What the task requires:
Copy out exactly the lines spanning the line with "Designer: The modelled interaction gets" to the line with "Interviewer: And light-chain T94->S?", inclusive, from the data underneath, with no pictures.

[Items from a data source]
※
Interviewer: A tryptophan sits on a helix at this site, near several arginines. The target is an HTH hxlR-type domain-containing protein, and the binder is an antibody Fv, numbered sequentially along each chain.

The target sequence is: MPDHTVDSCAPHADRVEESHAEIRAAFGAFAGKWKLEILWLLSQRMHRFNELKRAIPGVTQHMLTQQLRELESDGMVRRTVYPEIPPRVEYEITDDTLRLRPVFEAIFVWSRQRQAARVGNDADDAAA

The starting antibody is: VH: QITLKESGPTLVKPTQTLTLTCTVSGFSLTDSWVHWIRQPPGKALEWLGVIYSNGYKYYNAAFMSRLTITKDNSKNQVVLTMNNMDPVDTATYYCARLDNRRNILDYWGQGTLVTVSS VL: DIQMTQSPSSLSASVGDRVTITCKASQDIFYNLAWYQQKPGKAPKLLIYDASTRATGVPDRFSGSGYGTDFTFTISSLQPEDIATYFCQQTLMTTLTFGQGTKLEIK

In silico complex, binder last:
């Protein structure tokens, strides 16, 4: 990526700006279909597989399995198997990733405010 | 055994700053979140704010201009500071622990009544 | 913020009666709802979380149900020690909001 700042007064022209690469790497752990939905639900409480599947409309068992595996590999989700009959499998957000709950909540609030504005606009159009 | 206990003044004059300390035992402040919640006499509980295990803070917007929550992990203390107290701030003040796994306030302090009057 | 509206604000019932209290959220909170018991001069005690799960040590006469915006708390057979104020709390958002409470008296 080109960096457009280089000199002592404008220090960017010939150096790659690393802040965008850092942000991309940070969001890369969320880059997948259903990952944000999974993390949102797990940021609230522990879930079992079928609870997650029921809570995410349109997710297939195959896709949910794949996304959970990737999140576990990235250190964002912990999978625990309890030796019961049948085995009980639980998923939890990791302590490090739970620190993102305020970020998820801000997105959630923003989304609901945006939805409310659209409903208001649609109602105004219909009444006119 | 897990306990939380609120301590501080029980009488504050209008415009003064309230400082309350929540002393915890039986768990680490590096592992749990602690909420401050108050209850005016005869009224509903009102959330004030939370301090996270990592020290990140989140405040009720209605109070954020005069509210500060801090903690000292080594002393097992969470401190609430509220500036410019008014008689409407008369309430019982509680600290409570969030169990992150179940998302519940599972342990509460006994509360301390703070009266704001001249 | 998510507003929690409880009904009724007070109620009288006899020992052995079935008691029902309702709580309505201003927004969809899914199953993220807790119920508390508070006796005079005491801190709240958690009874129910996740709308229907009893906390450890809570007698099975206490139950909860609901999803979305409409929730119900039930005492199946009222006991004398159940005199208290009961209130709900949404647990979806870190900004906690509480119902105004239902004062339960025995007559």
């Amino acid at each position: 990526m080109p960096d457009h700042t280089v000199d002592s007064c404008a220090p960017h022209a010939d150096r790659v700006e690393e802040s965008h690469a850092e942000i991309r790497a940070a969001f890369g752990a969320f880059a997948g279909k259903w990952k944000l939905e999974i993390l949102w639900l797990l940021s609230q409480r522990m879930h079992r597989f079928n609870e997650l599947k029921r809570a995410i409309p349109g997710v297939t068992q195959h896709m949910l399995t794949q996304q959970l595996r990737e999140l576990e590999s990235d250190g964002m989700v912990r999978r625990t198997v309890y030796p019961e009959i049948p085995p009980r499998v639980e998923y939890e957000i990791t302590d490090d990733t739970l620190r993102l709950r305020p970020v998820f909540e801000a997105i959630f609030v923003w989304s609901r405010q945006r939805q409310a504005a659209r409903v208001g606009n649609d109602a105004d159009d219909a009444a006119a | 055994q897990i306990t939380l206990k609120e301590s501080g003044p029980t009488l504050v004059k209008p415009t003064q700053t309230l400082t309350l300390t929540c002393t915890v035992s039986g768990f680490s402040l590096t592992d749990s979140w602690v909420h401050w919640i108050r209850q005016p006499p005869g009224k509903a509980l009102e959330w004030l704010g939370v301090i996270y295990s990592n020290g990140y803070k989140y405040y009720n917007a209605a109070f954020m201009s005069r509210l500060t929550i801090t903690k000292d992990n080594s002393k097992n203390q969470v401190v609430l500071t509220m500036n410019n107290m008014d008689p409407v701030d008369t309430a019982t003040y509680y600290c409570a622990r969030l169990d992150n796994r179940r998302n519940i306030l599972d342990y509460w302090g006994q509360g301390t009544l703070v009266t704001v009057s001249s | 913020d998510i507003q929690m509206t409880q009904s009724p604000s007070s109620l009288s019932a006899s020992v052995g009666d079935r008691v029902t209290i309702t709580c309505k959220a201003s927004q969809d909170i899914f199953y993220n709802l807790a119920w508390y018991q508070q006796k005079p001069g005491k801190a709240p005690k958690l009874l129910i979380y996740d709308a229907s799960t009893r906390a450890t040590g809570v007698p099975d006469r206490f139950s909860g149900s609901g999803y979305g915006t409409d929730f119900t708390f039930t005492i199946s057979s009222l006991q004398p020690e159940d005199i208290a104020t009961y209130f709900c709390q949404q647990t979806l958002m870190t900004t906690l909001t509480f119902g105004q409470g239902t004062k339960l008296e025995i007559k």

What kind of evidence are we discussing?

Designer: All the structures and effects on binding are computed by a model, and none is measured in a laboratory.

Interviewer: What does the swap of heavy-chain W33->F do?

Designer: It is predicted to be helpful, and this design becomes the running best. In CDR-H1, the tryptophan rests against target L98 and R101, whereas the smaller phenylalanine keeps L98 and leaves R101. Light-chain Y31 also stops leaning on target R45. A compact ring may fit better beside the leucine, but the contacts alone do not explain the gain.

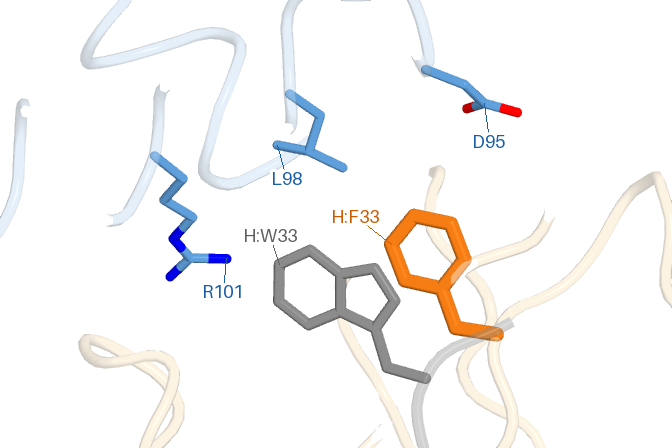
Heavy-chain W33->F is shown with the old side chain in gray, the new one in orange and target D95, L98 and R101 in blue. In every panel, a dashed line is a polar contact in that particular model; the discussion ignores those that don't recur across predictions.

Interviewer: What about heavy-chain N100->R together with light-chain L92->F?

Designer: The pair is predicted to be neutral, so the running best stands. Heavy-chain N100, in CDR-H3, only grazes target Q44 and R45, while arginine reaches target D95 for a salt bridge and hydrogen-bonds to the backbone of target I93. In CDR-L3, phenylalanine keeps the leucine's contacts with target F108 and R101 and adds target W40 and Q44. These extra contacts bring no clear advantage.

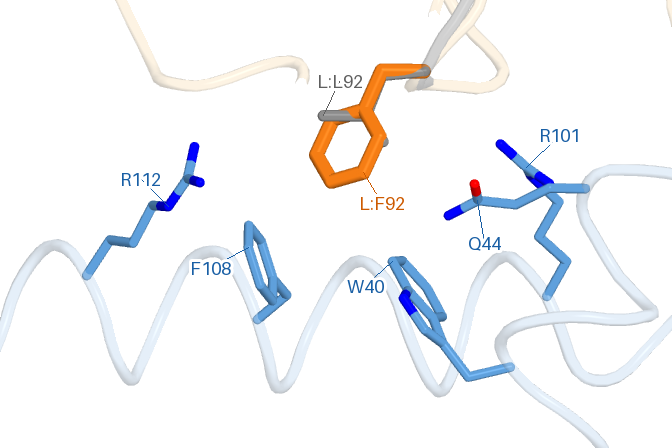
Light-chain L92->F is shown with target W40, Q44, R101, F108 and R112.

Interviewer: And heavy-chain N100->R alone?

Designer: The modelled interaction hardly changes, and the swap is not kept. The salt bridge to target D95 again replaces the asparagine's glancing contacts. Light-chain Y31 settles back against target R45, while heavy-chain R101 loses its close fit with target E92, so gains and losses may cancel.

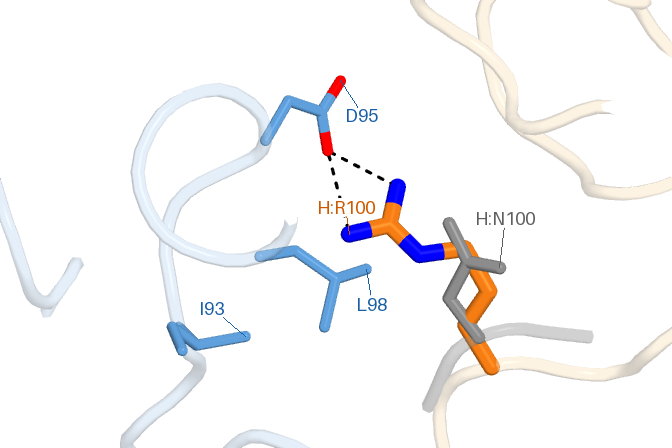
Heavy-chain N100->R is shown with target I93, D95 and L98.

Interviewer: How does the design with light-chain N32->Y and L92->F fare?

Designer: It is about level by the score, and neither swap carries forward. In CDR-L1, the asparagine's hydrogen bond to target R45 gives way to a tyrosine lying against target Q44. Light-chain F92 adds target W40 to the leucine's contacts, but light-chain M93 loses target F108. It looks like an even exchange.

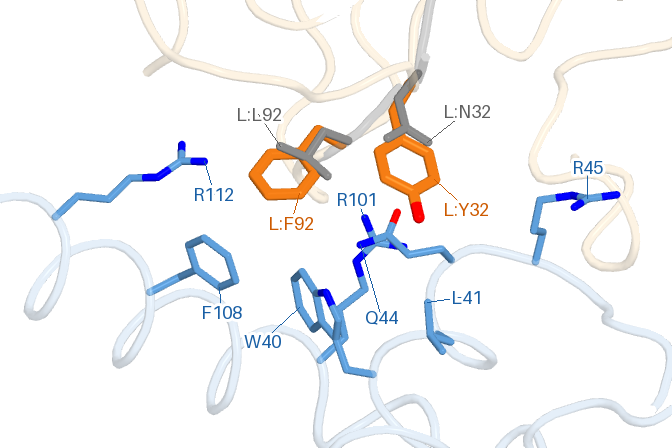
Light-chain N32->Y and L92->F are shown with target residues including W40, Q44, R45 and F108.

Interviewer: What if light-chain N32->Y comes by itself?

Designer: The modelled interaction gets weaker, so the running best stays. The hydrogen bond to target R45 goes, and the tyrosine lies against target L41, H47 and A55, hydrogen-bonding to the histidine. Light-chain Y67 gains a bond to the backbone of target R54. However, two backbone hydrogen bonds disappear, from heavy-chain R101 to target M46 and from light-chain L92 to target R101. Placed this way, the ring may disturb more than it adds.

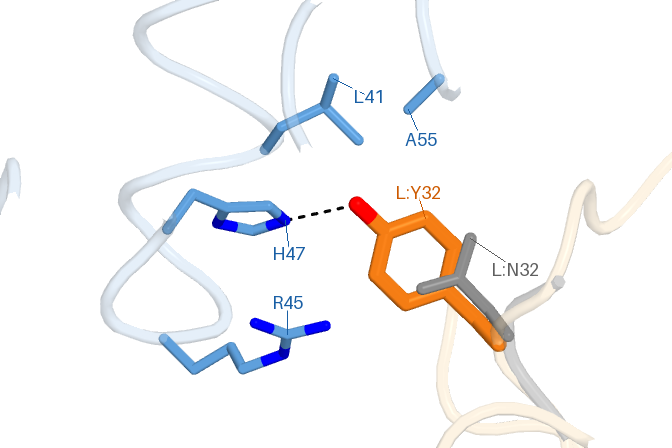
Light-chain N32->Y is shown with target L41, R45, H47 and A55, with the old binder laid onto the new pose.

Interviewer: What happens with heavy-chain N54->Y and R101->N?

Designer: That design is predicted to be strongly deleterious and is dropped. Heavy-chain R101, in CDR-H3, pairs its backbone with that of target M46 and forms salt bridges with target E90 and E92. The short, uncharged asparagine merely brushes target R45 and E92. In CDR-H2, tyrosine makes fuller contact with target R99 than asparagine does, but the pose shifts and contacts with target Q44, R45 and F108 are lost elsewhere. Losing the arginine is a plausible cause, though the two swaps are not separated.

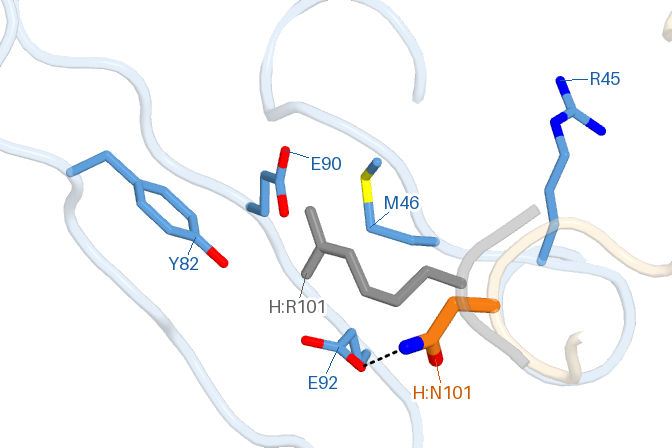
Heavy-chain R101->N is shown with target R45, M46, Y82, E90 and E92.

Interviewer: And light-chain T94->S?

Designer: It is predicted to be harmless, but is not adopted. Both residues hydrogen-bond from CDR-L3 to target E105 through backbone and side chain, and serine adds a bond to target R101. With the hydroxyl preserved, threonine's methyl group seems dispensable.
※
Your response:
Designer: The modelled interaction gets weaker, so the running best stays. The hydrogen bond to target R45 goes, and the tyrosine lies against target L41, H47 and A55, hydrogen-bonding to the histidine. Light-chain Y67 gains a bond to the backbone of target R54. However, two backbone hydrogen bonds disappear, from heavy-chain R101 to target M46 and from light-chain L92 to target R101. Placed this way, the ring may disturb more than it adds.

Light-chain N32->Y is shown with target L41, R45, H47 and A55, with the old binder laid onto the new pose.

Interviewer: What happens with heavy-chain N54->Y and R101->N?

Designer: That design is predicted to be strongly deleterious and is dropped. Heavy-chain R101, in CDR-H3, pairs its backbone with that of target M46 and forms salt bridges with target E90 and E92. The short, uncharged asparagine merely brushes target R45 and E92. In CDR-H2, tyrosine makes fuller contact with target R99 than asparagine does, but the pose shifts and contacts with target Q44, R45 and F108 are lost elsewhere. Losing the arginine is a plausible cause, though the two swaps are not separated.

Heavy-chain R101->N is shown with target R45, M46, Y82, E90 and E92.

Interviewer: And light-chain T94->S?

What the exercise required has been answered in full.